*** Opening of Input for this task ***

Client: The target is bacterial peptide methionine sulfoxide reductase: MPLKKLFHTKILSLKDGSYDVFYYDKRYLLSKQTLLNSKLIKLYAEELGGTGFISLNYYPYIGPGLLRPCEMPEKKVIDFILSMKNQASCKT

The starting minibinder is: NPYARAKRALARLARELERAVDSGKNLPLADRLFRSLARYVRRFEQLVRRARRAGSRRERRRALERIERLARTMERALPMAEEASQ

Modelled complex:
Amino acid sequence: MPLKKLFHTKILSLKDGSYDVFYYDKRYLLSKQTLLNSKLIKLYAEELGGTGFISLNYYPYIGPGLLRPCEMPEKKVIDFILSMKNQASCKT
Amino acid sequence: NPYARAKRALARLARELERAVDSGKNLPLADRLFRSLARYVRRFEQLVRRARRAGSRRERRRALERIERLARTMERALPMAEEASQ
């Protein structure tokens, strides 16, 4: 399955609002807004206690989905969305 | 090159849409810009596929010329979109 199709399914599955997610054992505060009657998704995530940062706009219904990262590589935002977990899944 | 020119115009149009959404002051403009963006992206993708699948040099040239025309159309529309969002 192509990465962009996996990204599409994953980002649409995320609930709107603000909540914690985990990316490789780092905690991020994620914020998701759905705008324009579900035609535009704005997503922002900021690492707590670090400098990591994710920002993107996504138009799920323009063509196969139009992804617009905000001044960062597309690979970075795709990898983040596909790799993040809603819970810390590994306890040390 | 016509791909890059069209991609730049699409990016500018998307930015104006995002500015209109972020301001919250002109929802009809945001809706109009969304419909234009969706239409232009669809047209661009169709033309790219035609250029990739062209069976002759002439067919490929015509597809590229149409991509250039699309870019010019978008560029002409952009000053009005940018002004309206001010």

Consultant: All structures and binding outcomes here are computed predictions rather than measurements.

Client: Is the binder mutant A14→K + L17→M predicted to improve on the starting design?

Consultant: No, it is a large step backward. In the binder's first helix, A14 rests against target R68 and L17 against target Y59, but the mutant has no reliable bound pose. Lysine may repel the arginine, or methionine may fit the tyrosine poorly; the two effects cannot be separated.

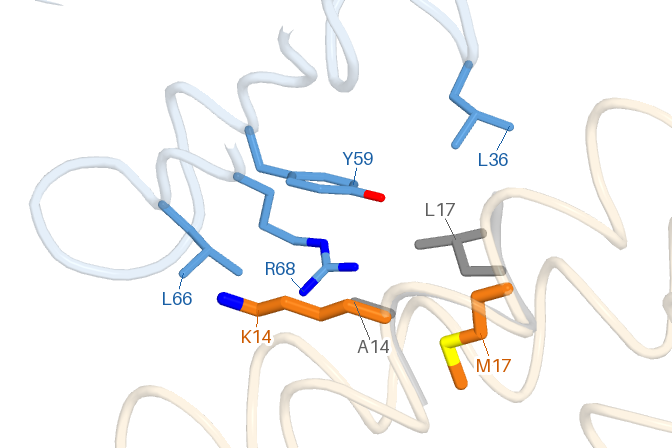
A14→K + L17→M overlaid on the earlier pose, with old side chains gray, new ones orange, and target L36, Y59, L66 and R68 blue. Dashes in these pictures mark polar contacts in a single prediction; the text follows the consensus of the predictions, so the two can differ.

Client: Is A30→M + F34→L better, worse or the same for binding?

*** Close of Input for this task ***

### Exercise
For this exercise, return the material word for word and drop each image.

### Result below
Client: The target is bacterial peptide methionine sulfoxide reductase: MPLKKLFHTKILSLKDGSYDVFYYDKRYLLSKQTLLNSKLIKLYAEELGGTGFISLNYYPYIGPGLLRPCEMPEKKVIDFILSMKNQASCKT

The starting minibinder is: NPYARAKRALARLARELERAVDSGKNLPLADRLFRSLARYVRRFEQLVRRARRAGSRRERRRALERIERLARTMERALPMAEEASQ

Modelled complex:
Amino acid sequence: MPLKKLFHTKILSLKDGSYDVFYYDKRYLLSKQTLLNSKLIKLYAEELGGTGFISLNYYPYIGPGLLRPCEMPEKKVIDFILSMKNQASCKT
Amino acid sequence: NPYARAKRALARLARELERAVDSGKNLPLADRLFRSLARYVRRFEQLVRRARRAGSRRERRRALERIERLARTMERALPMAEEASQ
């Protein structure tokens, strides 16, 4: 399955609002807004206690989905969305 | 090159849409810009596929010329979109 199709399914599955997610054992505060009657998704995530940062706009219904990262590589935002977990899944 | 020119115009149009959404002051403009963006992206993708699948040099040239025309159309529309969002 192509990465962009996996990204599409994953980002649409995320609930709107603000909540914690985990990316490789780092905690991020994620914020998701759905705008324009579900035609535009704005997503922002900021690492707590670090400098990591994710920002993107996504138009799920323009063509196969139009992804617009905000001044960062597309690979970075795709990898983040596909790799993040809603819970810390590994306890040390 | 016509791909890059069209991609730049699409990016500018998307930015104006995002500015209109972020301001919250002109929802009809945001809706109009969304419909234009969706239409232009669809047209661009169709033309790219035609250029990739062209069976002759002439067919490929015509597809590229149409991509250039699309870019010019978008560029002409952009000053009005940018002004309206001010």

Consultant: All structures and binding outcomes here are computed predictions rather than measurements.

Client: Is the binder mutant A14→K + L17→M predicted to improve on the starting design?

Consultant: No, it is a large step backward. In the binder's first helix, A14 rests against target R68 and L17 against target Y59, but the mutant has no reliable bound pose. Lysine may repel the arginine, or methionine may fit the tyrosine poorly; the two effects cannot be separated.

A14→K + L17→M overlaid on the earlier pose, with old side chains gray, new ones orange, and target L36, Y59, L66 and R68 blue. Dashes in these pictures mark polar contacts in a single prediction; the text follows the consensus of the predictions, so the two can differ.

Client: Is A30→M + F34→L better, worse or the same for binding?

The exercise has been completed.